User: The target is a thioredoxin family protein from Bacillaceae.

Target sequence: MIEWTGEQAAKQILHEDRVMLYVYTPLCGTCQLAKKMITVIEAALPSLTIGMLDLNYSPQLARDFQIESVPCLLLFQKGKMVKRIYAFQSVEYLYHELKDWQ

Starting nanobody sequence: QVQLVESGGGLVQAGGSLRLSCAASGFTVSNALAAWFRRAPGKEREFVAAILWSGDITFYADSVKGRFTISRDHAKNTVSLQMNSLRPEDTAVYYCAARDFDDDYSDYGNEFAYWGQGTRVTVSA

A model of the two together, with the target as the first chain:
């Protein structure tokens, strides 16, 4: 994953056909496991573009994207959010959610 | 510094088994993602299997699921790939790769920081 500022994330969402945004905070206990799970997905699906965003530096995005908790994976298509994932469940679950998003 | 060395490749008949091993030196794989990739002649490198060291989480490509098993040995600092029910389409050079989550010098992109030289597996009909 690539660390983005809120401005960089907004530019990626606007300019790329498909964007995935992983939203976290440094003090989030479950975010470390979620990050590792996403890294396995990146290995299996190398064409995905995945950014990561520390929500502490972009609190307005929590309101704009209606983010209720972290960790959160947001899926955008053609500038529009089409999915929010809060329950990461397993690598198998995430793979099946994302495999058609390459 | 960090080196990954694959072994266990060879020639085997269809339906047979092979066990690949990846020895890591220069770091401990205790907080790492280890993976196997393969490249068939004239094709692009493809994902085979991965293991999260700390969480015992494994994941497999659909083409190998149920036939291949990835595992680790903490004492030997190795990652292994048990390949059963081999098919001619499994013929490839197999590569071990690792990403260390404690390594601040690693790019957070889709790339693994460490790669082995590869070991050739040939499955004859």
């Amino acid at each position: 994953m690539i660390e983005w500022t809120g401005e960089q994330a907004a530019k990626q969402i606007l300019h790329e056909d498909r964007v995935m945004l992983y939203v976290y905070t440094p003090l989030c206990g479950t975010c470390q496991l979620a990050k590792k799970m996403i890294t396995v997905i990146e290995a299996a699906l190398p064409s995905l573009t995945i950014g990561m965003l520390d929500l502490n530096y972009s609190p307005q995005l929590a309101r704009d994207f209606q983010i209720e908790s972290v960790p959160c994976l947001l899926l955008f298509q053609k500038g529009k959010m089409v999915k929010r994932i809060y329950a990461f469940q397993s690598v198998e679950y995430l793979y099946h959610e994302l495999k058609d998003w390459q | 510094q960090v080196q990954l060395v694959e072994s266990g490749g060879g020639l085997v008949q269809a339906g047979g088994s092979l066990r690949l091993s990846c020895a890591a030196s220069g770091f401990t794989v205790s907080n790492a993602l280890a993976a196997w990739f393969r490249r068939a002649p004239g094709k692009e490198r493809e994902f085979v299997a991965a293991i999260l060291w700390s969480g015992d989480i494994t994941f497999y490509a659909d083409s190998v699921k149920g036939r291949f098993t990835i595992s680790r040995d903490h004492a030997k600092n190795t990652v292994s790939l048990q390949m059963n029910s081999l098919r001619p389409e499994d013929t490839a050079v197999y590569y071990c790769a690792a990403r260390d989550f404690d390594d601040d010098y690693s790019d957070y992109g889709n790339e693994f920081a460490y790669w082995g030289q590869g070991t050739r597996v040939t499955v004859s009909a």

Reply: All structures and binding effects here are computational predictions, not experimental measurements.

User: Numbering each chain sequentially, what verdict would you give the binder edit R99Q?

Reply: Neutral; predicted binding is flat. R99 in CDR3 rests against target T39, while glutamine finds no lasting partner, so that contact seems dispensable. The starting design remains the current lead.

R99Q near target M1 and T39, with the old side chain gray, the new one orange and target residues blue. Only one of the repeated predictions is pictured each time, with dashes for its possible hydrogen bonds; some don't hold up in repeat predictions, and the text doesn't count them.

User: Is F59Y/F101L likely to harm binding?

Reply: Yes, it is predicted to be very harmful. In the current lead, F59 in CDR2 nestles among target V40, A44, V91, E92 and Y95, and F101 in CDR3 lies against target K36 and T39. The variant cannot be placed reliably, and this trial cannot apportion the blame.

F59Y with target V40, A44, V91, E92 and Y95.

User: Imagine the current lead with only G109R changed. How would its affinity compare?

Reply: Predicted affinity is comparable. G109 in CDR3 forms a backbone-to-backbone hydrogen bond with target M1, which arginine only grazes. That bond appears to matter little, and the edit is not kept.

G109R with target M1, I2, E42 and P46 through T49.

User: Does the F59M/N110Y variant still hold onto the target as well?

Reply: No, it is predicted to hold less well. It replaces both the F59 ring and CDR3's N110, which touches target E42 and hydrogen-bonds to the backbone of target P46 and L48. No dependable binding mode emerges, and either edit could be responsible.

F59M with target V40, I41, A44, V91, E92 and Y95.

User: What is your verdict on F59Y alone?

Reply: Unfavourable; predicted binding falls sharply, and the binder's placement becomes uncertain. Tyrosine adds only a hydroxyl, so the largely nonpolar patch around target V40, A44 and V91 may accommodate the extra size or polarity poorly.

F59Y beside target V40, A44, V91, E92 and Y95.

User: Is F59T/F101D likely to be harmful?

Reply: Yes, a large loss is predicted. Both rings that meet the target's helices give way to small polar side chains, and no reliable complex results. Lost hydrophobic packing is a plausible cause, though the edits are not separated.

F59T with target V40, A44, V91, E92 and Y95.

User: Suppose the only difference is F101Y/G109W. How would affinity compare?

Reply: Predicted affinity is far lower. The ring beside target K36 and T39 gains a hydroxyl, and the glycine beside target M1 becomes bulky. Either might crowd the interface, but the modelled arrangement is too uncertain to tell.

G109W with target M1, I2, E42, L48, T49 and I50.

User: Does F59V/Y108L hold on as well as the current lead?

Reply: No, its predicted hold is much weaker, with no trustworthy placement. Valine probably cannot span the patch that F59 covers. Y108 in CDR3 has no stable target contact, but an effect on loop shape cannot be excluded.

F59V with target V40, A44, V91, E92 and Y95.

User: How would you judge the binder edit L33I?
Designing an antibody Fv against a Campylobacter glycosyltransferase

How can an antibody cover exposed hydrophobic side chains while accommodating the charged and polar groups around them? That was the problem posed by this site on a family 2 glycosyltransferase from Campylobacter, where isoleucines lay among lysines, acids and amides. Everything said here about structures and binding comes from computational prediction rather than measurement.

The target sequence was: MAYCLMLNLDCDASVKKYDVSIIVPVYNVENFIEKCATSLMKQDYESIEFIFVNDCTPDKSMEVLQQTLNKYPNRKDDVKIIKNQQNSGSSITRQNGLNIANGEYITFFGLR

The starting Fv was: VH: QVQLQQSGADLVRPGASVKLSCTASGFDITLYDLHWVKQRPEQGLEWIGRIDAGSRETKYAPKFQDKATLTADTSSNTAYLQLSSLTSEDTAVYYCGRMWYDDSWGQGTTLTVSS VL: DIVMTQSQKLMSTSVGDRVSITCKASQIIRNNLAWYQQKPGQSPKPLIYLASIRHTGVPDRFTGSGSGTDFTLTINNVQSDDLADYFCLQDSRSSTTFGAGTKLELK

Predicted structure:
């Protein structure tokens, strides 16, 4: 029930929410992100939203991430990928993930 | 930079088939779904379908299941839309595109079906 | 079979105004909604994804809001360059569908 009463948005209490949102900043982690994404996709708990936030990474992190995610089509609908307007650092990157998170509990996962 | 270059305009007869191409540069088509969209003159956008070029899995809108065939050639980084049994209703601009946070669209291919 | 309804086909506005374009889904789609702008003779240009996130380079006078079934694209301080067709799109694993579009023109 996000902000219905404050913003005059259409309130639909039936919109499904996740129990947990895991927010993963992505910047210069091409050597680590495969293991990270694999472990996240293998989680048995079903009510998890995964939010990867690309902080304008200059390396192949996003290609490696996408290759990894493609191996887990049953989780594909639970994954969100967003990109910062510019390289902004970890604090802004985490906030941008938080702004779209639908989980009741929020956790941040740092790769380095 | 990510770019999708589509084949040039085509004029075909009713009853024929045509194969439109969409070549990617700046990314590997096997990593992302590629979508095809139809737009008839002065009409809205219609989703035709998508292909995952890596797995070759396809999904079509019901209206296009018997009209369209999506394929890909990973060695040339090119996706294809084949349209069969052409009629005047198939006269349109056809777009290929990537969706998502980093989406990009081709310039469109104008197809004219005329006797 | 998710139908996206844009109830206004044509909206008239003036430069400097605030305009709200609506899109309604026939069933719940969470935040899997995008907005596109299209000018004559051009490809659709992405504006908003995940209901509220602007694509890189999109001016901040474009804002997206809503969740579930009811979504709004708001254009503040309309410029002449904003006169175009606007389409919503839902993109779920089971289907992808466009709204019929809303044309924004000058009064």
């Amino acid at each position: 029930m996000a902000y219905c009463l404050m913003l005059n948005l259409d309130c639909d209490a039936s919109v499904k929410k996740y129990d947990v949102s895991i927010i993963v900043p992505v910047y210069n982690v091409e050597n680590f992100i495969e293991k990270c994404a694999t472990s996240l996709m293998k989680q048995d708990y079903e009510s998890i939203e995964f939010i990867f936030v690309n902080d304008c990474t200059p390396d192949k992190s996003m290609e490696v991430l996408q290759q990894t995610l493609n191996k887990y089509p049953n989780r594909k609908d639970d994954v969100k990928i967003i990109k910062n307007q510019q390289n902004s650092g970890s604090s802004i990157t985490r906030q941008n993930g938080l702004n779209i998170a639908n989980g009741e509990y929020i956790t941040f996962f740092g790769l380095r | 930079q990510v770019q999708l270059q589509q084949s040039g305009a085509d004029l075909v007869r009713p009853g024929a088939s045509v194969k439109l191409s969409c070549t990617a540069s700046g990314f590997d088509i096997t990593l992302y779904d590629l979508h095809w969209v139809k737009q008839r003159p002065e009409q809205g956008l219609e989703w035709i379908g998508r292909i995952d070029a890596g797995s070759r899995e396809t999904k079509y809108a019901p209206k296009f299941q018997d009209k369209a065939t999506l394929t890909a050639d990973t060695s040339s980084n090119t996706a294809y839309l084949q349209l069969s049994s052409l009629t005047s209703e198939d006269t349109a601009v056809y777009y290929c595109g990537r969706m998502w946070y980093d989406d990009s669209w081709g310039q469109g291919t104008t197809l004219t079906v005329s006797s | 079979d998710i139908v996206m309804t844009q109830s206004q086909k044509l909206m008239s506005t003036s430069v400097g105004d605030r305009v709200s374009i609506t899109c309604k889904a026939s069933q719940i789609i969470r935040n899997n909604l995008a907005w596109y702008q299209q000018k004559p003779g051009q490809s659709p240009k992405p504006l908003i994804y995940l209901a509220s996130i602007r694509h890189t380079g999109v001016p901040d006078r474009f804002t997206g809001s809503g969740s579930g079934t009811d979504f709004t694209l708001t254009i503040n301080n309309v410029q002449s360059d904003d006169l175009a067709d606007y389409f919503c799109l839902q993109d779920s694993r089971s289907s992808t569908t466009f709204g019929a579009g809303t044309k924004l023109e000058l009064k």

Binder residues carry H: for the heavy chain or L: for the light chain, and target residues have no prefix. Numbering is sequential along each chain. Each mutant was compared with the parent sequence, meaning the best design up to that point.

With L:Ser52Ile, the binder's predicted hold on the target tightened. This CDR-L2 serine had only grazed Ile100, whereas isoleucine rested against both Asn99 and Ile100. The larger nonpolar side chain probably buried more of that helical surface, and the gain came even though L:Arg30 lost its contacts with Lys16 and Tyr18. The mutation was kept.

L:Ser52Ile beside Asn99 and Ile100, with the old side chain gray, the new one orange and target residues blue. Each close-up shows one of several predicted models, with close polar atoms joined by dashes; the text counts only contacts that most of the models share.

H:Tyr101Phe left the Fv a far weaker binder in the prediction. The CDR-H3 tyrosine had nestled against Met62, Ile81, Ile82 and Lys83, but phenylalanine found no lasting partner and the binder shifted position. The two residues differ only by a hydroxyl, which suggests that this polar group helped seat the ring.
—————
What to do:
Find every line in the listing that holds the string "partner", then say how many there are as a bare number.

Written response:
2